**Work order**: Exclude the images and repeat all remaining entries exactly.

### Provided records

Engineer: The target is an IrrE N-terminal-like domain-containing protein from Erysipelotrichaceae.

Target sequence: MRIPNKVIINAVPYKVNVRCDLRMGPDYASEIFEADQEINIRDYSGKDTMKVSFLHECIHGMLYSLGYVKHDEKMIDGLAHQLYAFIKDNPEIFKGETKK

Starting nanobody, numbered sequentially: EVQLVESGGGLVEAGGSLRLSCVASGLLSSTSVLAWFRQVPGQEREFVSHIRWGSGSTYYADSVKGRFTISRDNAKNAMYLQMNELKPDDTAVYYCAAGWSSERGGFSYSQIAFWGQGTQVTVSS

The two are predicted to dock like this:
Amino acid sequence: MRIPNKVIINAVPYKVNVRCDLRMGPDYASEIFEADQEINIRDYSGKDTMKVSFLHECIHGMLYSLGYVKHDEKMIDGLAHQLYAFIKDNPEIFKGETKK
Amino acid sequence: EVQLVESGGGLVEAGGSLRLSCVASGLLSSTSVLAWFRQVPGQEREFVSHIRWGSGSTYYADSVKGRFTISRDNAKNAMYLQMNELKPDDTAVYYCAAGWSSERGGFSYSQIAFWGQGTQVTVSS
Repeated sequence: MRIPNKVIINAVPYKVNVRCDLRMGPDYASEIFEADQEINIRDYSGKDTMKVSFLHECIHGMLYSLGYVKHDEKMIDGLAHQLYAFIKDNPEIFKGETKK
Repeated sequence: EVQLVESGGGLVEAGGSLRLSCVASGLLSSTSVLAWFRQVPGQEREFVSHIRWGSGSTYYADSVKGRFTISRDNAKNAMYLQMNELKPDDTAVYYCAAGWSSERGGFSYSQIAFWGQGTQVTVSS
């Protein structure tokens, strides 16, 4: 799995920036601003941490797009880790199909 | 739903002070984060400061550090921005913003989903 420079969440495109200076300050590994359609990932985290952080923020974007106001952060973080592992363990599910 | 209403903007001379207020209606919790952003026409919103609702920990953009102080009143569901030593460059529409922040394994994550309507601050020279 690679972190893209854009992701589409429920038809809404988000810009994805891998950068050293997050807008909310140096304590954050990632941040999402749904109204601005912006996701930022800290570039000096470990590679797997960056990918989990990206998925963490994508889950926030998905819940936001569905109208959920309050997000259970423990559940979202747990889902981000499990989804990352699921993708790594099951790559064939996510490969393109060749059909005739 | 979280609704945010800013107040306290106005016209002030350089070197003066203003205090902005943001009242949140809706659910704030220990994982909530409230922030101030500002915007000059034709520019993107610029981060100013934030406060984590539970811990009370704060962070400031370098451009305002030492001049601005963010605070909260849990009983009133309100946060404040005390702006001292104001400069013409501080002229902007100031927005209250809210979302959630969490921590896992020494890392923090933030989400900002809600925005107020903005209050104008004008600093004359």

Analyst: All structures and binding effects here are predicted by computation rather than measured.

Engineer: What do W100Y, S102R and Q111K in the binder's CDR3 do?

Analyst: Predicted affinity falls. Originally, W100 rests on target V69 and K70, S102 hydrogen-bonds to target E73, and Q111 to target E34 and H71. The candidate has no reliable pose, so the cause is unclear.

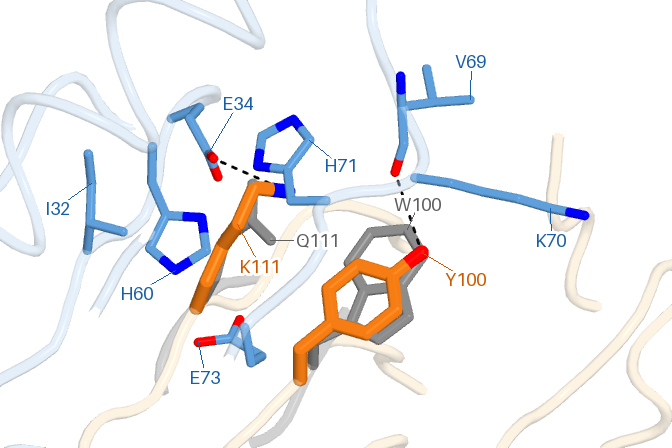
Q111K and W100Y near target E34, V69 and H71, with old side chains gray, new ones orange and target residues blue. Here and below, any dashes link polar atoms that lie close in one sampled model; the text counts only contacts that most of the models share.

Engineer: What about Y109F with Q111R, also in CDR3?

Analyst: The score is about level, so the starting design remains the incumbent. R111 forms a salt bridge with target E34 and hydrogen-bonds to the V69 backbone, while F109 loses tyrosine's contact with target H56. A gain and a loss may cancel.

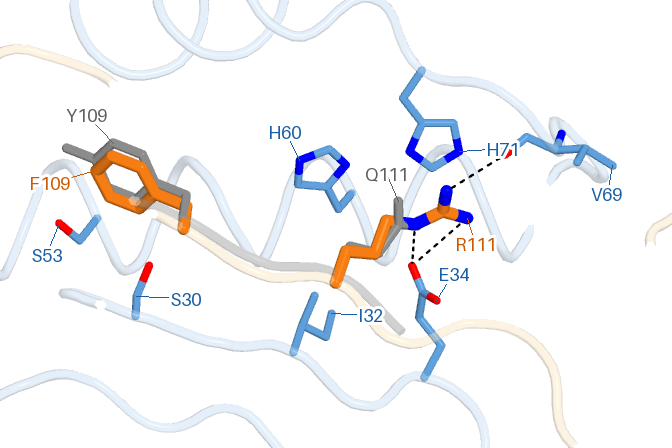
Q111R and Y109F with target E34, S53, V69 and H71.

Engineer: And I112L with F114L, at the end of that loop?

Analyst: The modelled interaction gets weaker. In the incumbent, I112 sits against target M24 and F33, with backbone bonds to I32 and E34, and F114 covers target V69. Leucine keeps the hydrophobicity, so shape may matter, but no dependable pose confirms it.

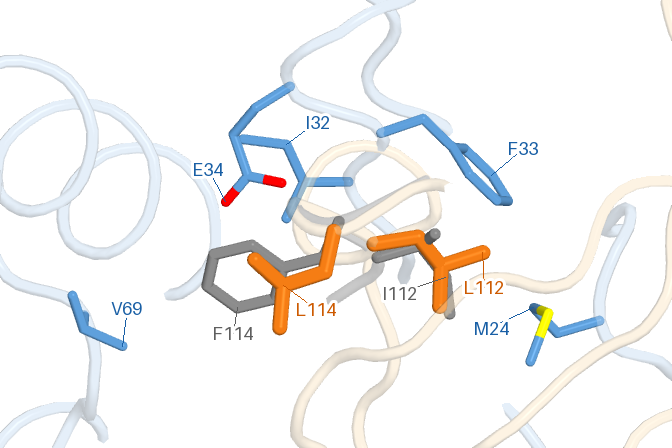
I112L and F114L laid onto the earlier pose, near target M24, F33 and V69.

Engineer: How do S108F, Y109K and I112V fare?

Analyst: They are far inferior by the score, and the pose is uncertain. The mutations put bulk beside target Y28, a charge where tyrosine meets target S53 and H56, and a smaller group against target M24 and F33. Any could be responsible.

######

**Reply**:
Engineer: The target is an IrrE N-terminal-like domain-containing protein from Erysipelotrichaceae.

Target sequence: MRIPNKVIINAVPYKVNVRCDLRMGPDYASEIFEADQEINIRDYSGKDTMKVSFLHECIHGMLYSLGYVKHDEKMIDGLAHQLYAFIKDNPEIFKGETKK

Starting nanobody, numbered sequentially: EVQLVESGGGLVEAGGSLRLSCVASGLLSSTSVLAWFRQVPGQEREFVSHIRWGSGSTYYADSVKGRFTISRDNAKNAMYLQMNELKPDDTAVYYCAAGWSSERGGFSYSQIAFWGQGTQVTVSS

The two are predicted to dock like this:
Amino acid sequence: MRIPNKVIINAVPYKVNVRCDLRMGPDYASEIFEADQEINIRDYSGKDTMKVSFLHECIHGMLYSLGYVKHDEKMIDGLAHQLYAFIKDNPEIFKGETKK
Amino acid sequence: EVQLVESGGGLVEAGGSLRLSCVASGLLSSTSVLAWFRQVPGQEREFVSHIRWGSGSTYYADSVKGRFTISRDNAKNAMYLQMNELKPDDTAVYYCAAGWSSERGGFSYSQIAFWGQGTQVTVSS
Repeated sequence: MRIPNKVIINAVPYKVNVRCDLRMGPDYASEIFEADQEINIRDYSGKDTMKVSFLHECIHGMLYSLGYVKHDEKMIDGLAHQLYAFIKDNPEIFKGETKK
Repeated sequence: EVQLVESGGGLVEAGGSLRLSCVASGLLSSTSVLAWFRQVPGQEREFVSHIRWGSGSTYYADSVKGRFTISRDNAKNAMYLQMNELKPDDTAVYYCAAGWSSERGGFSYSQIAFWGQGTQVTVSS
């Protein structure tokens, strides 16, 4: 799995920036601003941490797009880790199909 | 739903002070984060400061550090921005913003989903 420079969440495109200076300050590994359609990932985290952080923020974007106001952060973080592992363990599910 | 209403903007001379207020209606919790952003026409919103609702920990953009102080009143569901030593460059529409922040394994994550309507601050020279 690679972190893209854009992701589409429920038809809404988000810009994805891998950068050293997050807008909310140096304590954050990632941040999402749904109204601005912006996701930022800290570039000096470990590679797997960056990918989990990206998925963490994508889950926030998905819940936001569905109208959920309050997000259970423990559940979202747990889902981000499990989804990352699921993708790594099951790559064939996510490969393109060749059909005739 | 979280609704945010800013107040306290106005016209002030350089070197003066203003205090902005943001009242949140809706659910704030220990994982909530409230922030101030500002915007000059034709520019993107610029981060100013934030406060984590539970811990009370704060962070400031370098451009305002030492001049601005963010605070909260849990009983009133309100946060404040005390702006001292104001400069013409501080002229902007100031927005209250809210979302959630969490921590896992020494890392923090933030989400900002809600925005107020903005209050104008004008600093004359």

Analyst: All structures and binding effects here are predicted by computation rather than measured.

Engineer: What do W100Y, S102R and Q111K in the binder's CDR3 do?

Analyst: Predicted affinity falls. Originally, W100 rests on target V69 and K70, S102 hydrogen-bonds to target E73, and Q111 to target E34 and H71. The candidate has no reliable pose, so the cause is unclear.

Q111K and W100Y near target E34, V69 and H71, with old side chains gray, new ones orange and target residues blue. Here and below, any dashes link polar atoms that lie close in one sampled model; the text counts only contacts that most of the models share.

Engineer: What about Y109F with Q111R, also in CDR3?

Analyst: The score is about level, so the starting design remains the incumbent. R111 forms a salt bridge with target E34 and hydrogen-bonds to the V69 backbone, while F109 loses tyrosine's contact with target H56. A gain and a loss may cancel.

Q111R and Y109F with target E34, S53, V69 and H71.

Engineer: And I112L with F114L, at the end of that loop?

Analyst: The modelled interaction gets weaker. In the incumbent, I112 sits against target M24 and F33, with backbone bonds to I32 and E34, and F114 covers target V69. Leucine keeps the hydrophobicity, so shape may matter, but no dependable pose confirms it.

I112L and F114L laid onto the earlier pose, near target M24, F33 and V69.

Engineer: How do S108F, Y109K and I112V fare?

Analyst: They are far inferior by the score, and the pose is uncertain. The mutations put bulk beside target Y28, a charge where tyrosine meets target S53 and H56, and a smaller group against target M24 and F33. Any could be responsible.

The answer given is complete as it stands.